(Beginning of Data extracts)

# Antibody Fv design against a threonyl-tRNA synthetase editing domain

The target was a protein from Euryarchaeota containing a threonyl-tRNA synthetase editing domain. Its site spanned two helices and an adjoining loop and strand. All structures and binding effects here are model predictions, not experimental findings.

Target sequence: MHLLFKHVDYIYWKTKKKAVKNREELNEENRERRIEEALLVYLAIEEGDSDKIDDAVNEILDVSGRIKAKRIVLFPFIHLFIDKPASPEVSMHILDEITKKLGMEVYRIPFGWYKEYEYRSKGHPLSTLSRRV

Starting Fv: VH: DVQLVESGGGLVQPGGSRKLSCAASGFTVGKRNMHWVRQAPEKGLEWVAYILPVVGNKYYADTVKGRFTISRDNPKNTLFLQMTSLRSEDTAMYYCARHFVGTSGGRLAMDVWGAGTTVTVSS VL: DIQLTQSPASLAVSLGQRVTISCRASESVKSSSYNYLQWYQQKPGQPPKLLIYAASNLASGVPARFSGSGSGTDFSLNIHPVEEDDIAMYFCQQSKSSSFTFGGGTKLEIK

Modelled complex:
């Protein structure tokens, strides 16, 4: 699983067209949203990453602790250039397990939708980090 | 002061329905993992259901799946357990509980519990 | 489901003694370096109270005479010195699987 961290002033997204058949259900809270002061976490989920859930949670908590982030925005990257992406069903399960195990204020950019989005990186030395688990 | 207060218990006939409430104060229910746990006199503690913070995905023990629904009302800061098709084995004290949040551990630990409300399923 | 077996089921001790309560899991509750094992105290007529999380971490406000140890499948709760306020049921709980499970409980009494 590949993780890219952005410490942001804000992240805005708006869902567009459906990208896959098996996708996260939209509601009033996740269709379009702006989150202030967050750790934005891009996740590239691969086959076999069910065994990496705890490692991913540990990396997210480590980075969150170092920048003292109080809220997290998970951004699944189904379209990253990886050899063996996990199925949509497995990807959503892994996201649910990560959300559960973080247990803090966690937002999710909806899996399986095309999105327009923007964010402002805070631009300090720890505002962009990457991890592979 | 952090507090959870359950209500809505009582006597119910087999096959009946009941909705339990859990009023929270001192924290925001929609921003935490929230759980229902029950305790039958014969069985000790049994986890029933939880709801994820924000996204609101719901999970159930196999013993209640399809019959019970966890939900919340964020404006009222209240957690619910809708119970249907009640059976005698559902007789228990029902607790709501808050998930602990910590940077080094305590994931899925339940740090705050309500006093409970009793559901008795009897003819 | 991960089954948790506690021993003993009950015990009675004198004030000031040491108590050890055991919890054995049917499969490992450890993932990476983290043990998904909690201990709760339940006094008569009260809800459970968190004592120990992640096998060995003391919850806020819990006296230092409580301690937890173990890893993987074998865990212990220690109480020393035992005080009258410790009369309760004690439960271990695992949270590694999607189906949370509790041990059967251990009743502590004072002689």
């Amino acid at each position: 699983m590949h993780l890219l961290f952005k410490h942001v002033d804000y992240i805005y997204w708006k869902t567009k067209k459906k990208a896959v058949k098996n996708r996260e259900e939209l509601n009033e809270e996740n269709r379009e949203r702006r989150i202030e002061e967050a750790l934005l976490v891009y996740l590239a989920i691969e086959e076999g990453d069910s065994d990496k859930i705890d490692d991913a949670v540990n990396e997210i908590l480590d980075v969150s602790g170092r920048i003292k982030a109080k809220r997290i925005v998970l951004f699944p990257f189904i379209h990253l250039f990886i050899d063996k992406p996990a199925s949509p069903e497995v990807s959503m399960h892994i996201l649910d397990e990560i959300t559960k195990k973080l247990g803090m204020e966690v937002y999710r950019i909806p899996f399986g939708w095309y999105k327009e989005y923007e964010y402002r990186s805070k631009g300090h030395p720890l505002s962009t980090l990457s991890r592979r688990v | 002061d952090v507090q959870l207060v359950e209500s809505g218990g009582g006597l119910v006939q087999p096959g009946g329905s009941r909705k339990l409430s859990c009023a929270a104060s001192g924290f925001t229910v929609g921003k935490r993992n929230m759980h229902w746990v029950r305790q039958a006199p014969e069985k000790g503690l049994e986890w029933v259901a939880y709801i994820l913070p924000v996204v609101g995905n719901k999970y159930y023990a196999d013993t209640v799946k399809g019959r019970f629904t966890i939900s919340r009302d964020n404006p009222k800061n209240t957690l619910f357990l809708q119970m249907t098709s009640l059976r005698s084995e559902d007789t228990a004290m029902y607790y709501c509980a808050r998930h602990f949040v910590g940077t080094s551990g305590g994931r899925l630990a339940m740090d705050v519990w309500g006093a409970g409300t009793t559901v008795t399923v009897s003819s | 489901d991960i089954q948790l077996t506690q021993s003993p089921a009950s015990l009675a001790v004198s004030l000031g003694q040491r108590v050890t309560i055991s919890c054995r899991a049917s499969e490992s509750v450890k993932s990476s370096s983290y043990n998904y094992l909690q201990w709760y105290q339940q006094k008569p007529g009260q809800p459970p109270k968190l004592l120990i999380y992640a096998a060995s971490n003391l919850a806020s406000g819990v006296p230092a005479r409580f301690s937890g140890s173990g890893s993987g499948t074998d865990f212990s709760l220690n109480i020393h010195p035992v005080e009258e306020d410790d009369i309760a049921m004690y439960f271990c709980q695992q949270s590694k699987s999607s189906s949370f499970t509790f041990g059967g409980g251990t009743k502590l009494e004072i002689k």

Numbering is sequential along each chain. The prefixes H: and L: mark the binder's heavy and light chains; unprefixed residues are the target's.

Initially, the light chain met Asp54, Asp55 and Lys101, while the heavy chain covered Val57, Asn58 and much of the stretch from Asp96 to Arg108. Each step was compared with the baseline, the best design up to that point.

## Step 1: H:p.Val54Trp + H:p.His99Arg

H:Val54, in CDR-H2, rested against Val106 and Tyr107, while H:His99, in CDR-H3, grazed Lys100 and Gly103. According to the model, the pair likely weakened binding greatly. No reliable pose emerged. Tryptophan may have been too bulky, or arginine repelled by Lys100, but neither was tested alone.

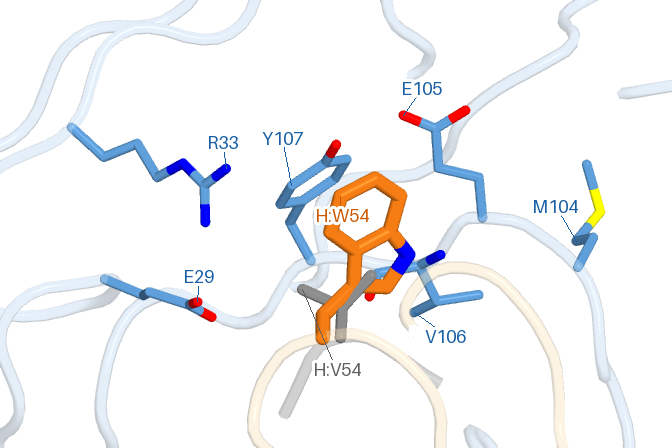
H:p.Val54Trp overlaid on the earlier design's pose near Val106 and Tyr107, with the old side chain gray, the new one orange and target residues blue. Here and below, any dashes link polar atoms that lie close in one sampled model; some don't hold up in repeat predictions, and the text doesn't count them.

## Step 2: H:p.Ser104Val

(End of Data extracts)

(Prompt) Scan the listing for "binding" and copy out each line that has it.

(Response area)
The target was a protein from Euryarchaeota containing a threonyl-tRNA synthetase editing domain. Its site spanned two helices and an adjoining loop and strand. All structures and binding effects here are model predictions, not experimental findings.
H:Val54, in CDR-H2, rested against Val106 and Tyr107, while H:His99, in CDR-H3, grazed Lys100 and Gly103. According to the model, the pair likely weakened binding greatly. No reliable pose emerged. Tryptophan may have been too bulky, or arginine repelled by Lys100, but neither was tested alone.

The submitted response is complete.